BEGIN
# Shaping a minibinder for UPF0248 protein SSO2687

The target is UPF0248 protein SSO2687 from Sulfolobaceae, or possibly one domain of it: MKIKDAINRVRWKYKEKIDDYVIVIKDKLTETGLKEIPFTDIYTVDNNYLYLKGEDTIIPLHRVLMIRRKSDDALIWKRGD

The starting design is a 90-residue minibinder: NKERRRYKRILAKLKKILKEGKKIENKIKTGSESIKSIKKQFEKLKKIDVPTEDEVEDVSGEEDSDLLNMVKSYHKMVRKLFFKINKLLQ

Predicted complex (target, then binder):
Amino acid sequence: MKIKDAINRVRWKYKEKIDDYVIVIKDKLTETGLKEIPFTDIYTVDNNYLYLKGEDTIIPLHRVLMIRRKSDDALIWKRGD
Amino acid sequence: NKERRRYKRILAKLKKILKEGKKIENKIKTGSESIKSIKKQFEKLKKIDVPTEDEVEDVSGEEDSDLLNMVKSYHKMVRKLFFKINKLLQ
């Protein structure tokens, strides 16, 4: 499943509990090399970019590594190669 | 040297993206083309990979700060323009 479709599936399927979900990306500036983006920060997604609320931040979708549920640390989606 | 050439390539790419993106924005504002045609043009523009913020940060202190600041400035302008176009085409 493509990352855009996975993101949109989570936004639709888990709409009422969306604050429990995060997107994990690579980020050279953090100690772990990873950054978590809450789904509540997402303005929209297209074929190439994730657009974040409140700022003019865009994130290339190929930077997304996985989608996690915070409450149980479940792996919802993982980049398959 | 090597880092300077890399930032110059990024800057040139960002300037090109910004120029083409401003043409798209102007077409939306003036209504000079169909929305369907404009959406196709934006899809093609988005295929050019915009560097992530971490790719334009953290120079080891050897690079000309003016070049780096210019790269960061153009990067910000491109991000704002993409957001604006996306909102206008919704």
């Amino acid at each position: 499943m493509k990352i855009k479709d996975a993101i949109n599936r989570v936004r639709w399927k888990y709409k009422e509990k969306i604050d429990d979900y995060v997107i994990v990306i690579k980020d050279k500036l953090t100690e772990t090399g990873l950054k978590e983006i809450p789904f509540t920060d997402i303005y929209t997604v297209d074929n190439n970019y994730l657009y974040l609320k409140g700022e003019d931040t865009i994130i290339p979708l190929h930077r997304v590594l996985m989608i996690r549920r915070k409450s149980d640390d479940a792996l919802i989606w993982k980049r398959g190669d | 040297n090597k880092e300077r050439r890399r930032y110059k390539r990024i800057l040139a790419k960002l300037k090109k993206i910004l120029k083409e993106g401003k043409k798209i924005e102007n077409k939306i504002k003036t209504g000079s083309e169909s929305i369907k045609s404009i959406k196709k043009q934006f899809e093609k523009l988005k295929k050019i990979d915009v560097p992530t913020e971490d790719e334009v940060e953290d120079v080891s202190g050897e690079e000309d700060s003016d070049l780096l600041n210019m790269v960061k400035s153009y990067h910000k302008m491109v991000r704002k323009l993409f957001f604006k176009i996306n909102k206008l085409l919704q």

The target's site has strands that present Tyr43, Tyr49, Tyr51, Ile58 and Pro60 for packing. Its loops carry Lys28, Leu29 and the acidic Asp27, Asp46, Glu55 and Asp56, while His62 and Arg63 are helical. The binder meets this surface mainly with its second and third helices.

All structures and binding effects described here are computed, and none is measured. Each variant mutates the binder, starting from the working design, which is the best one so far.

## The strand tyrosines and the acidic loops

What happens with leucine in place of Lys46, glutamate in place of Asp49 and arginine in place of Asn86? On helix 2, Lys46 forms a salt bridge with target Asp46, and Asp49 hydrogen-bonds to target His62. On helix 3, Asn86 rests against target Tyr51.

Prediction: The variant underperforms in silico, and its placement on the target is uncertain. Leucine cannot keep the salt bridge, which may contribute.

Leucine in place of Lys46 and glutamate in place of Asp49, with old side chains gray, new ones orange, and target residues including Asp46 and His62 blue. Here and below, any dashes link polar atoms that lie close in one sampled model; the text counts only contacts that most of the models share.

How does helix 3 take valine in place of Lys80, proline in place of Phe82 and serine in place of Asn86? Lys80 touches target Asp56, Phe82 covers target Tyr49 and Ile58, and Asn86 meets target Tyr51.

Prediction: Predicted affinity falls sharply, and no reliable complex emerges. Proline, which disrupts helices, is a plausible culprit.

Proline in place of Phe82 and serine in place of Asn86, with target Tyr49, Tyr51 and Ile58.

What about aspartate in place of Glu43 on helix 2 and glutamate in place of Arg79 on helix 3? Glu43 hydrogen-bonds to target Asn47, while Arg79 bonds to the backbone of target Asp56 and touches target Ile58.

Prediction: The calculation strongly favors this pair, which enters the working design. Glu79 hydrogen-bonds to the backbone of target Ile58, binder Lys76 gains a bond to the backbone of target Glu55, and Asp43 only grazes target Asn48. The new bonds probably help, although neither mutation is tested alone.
END
BEGIN
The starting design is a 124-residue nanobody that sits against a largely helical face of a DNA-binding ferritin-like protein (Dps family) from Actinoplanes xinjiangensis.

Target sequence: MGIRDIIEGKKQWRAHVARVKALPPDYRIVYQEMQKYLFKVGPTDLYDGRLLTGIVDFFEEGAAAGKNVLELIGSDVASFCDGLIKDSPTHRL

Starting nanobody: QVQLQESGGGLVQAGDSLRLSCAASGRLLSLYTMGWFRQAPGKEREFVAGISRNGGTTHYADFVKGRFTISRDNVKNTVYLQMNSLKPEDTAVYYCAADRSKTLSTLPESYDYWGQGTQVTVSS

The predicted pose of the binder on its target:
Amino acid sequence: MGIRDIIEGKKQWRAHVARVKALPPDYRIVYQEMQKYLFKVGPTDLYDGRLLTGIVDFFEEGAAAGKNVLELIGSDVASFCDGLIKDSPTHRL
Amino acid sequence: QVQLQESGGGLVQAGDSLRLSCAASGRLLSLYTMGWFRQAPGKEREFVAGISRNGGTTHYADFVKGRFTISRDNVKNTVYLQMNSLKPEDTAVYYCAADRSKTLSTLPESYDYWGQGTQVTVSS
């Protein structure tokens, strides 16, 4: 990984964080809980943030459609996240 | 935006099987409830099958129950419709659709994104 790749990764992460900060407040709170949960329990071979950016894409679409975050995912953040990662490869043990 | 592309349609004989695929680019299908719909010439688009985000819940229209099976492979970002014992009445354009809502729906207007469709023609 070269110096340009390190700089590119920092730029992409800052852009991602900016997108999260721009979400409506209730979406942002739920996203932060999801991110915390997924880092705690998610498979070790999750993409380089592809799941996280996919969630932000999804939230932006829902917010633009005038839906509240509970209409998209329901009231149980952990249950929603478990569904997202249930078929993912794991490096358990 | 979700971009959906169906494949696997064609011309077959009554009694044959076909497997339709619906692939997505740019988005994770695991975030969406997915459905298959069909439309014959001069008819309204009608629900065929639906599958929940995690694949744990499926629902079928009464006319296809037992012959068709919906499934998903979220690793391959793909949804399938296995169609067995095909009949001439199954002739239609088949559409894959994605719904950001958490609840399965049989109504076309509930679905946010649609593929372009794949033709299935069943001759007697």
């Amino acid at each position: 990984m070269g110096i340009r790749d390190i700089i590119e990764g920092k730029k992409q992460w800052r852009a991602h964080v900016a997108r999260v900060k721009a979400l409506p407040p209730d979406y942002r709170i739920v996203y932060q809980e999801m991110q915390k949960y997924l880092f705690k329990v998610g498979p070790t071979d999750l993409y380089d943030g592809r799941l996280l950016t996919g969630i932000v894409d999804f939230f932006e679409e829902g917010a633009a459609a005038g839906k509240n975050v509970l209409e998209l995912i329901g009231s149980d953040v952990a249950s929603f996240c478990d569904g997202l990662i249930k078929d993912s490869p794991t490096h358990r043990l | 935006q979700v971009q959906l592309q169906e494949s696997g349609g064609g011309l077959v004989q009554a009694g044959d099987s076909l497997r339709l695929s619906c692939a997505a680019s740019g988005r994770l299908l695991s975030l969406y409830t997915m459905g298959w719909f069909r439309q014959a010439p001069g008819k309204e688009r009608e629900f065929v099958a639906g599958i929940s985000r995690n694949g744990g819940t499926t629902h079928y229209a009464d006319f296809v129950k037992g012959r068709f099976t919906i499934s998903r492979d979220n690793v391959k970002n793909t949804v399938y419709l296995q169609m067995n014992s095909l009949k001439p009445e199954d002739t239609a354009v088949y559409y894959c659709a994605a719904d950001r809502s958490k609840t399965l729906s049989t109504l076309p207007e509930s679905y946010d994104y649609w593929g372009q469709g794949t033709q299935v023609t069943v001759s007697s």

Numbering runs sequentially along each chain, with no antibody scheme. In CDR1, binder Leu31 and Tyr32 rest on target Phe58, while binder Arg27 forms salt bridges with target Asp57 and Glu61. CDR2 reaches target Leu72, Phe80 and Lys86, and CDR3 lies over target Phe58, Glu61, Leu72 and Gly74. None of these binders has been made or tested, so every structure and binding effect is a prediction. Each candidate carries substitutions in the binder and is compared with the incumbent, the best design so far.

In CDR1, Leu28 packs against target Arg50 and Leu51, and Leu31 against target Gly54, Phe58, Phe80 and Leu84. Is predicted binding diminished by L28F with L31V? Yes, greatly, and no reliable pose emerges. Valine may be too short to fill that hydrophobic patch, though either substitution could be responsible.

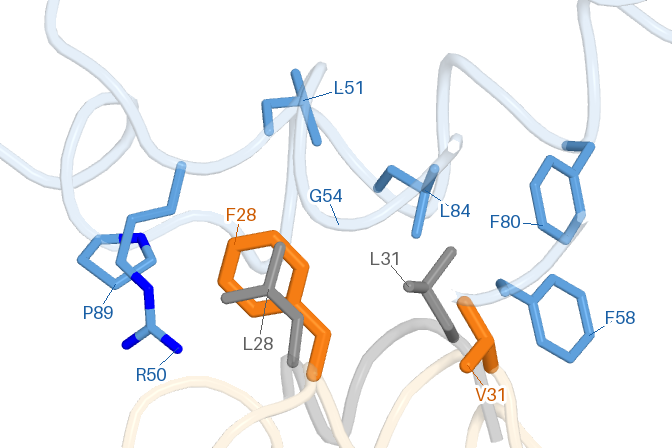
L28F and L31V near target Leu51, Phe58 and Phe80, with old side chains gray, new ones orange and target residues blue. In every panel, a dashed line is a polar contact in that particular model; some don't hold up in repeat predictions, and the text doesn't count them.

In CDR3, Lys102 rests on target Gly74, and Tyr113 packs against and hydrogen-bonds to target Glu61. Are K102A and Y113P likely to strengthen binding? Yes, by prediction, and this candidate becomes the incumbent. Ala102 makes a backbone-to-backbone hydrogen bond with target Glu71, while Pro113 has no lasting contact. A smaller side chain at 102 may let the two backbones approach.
END
DIRECTIONS FOR THIS TASK » Using the entries shown above, reproduce verbatim the lines from the line bearing "# Shaping a" to the line bearing "The target is UPF0248", inclusive.

TASK RESULT »
# Shaping a minibinder for UPF0248 protein SSO2687

The target is UPF0248 protein SSO2687 from Sulfolobaceae, or possibly one domain of it: MKIKDAINRVRWKYKEKIDDYVIVIKDKLTETGLKEIPFTDIYTVDNNYLYLKGEDTIIPLHRVLMIRRKSDDALIWKRGD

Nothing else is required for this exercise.